◆ **Try it**
Return the stretch from the line with "Val98→Phe and Gly104→Leu near" through the line with "Glu105→Phe put an" in the data below, character for character, skipping all pictures.

++++++

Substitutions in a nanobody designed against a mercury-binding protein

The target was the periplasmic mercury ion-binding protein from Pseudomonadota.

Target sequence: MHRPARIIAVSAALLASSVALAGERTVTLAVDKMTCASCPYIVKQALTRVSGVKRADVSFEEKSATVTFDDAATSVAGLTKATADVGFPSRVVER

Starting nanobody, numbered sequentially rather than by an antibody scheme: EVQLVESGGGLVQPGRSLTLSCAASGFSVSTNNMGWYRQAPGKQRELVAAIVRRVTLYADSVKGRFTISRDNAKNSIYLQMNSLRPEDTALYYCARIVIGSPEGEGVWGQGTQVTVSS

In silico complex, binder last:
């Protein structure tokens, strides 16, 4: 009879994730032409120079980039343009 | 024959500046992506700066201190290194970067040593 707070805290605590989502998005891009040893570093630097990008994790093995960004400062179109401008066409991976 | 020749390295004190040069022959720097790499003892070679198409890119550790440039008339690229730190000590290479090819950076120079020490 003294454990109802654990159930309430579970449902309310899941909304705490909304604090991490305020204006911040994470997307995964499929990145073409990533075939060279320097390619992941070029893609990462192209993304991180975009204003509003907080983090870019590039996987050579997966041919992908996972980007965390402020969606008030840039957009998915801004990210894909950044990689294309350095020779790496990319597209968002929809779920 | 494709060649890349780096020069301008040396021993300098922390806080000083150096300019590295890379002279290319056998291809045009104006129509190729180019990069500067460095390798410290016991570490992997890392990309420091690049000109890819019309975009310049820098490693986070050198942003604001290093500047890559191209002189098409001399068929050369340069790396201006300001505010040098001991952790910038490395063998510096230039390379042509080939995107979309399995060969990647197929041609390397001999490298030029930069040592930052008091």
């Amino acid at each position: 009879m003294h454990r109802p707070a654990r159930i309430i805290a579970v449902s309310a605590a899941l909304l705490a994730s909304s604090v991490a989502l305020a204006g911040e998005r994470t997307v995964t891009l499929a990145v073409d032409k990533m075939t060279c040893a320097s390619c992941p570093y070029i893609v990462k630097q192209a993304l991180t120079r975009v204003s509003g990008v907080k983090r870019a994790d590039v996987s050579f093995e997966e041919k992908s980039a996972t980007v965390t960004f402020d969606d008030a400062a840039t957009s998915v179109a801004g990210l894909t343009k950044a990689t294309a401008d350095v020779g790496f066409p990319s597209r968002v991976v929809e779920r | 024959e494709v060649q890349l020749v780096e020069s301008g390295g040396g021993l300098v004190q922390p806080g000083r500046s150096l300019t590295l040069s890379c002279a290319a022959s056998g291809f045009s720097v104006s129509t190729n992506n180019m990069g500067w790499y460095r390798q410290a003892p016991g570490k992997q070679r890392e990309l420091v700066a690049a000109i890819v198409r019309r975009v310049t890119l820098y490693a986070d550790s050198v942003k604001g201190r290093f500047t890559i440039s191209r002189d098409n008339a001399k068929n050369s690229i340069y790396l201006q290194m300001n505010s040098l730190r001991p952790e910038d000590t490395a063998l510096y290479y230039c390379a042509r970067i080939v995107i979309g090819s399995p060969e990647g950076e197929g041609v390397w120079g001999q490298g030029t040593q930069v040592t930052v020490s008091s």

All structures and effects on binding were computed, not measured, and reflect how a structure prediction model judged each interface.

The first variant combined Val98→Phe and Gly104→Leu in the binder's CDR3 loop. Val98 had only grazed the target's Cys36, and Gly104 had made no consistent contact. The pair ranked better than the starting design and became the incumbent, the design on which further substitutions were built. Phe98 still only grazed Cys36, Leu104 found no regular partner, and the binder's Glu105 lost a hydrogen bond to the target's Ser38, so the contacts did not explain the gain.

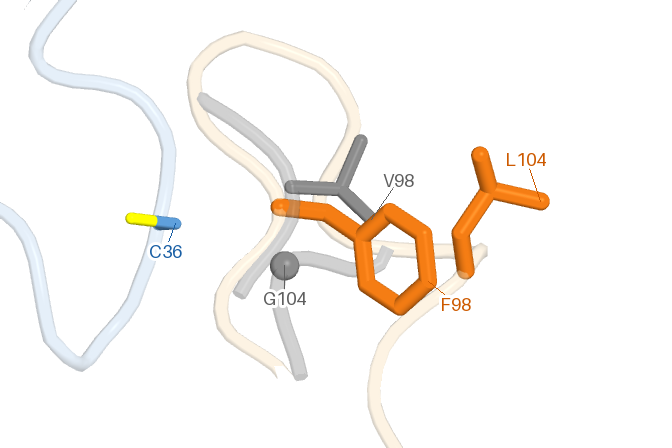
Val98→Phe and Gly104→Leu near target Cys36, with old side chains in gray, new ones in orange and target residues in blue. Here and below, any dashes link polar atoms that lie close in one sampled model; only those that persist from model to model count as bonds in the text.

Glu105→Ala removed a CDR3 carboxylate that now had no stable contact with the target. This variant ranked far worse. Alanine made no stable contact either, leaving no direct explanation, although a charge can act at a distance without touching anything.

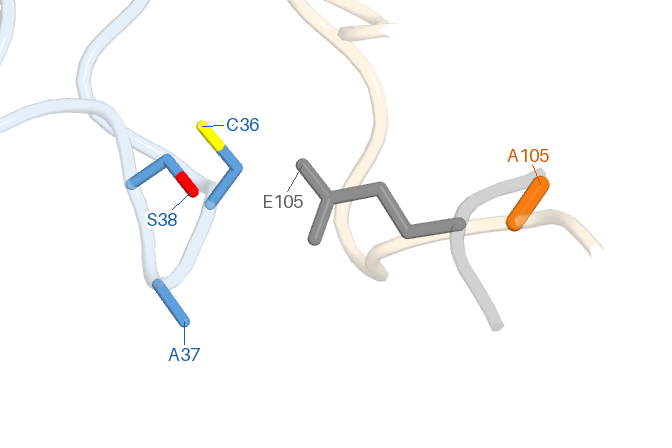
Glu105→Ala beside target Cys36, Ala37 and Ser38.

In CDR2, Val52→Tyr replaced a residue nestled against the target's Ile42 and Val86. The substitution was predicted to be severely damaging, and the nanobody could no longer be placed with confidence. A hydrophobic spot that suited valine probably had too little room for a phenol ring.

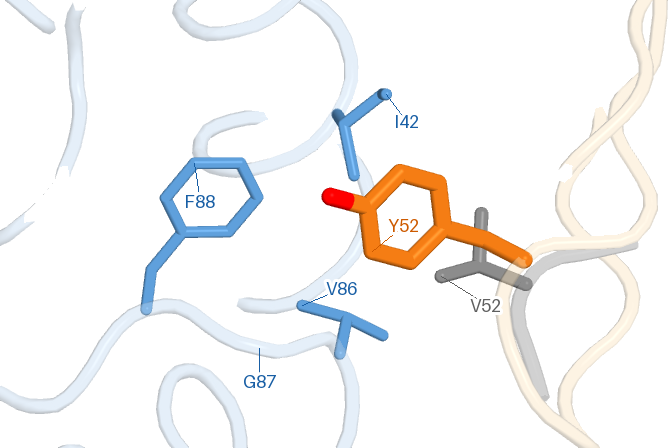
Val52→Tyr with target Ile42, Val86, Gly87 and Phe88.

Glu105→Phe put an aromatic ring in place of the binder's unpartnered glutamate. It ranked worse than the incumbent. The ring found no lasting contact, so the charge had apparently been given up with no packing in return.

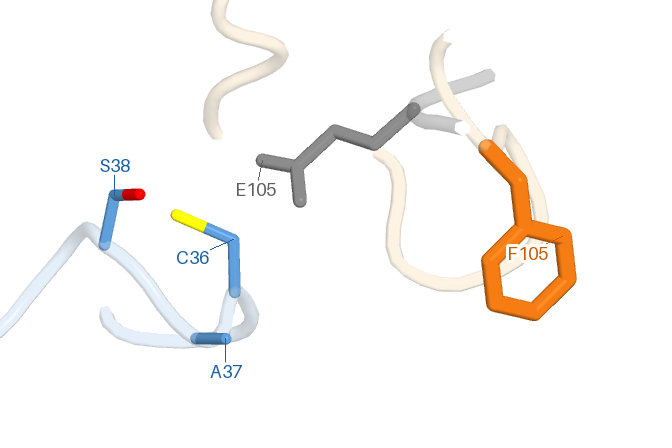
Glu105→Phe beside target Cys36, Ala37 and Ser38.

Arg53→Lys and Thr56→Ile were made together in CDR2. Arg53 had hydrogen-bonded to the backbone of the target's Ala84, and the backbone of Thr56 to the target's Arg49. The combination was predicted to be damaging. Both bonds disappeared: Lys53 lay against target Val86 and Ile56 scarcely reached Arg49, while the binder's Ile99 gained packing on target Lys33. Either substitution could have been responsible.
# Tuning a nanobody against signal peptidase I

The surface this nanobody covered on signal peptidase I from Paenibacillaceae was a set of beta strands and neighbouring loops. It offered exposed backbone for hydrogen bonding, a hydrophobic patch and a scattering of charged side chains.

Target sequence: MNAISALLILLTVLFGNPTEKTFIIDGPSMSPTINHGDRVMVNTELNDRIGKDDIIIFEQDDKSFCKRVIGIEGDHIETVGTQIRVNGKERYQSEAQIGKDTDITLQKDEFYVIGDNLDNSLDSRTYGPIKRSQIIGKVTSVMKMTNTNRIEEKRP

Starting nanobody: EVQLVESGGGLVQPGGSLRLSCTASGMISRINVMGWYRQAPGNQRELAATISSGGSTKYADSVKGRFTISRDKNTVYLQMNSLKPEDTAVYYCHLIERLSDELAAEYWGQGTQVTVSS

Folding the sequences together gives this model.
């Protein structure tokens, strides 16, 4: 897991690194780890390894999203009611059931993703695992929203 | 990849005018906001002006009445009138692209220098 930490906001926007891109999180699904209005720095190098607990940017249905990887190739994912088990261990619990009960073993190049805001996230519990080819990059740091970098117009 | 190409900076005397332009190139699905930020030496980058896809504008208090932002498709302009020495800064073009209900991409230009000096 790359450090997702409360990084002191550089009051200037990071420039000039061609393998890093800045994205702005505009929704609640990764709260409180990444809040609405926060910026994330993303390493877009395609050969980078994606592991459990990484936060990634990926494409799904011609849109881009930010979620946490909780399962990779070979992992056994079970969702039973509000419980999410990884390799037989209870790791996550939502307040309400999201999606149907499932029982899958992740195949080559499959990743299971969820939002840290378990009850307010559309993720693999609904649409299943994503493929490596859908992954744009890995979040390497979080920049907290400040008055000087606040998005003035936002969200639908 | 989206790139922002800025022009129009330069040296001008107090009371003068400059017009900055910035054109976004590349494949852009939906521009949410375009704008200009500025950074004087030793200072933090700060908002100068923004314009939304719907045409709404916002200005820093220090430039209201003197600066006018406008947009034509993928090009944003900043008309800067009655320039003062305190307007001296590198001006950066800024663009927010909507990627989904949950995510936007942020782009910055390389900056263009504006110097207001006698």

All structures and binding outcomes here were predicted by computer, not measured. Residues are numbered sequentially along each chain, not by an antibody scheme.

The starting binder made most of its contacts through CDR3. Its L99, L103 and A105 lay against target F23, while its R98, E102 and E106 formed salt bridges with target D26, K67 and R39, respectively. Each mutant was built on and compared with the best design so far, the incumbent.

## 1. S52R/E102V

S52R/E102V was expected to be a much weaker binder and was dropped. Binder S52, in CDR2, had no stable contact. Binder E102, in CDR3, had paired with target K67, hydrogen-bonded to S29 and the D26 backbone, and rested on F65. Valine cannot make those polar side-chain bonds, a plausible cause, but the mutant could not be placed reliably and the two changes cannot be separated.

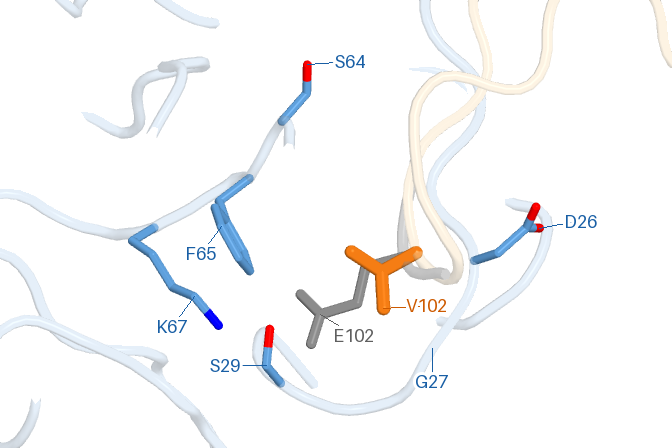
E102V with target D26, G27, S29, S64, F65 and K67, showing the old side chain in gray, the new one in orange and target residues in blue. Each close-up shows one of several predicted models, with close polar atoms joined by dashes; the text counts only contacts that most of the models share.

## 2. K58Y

++++++

◆ **Answer to the problem**
Val98→Phe and Gly104→Leu near target Cys36, with old side chains in gray, new ones in orange and target residues in blue. Here and below, any dashes link polar atoms that lie close in one sampled model; only those that persist from model to model count as bonds in the text.

Glu105→Ala removed a CDR3 carboxylate that now had no stable contact with the target. This variant ranked far worse. Alanine made no stable contact either, leaving no direct explanation, although a charge can act at a distance without touching anything.

Glu105→Ala beside target Cys36, Ala37 and Ser38.

In CDR2, Val52→Tyr replaced a residue nestled against the target's Ile42 and Val86. The substitution was predicted to be severely damaging, and the nanobody could no longer be placed with confidence. A hydrophobic spot that suited valine probably had too little room for a phenol ring.

Val52→Tyr with target Ile42, Val86, Gly87 and Phe88.

Glu105→Phe put an aromatic ring in place of the binder's unpartnered glutamate. It ranked worse than the incumbent. The ring found no lasting contact, so the charge had apparently been given up with no packing in return.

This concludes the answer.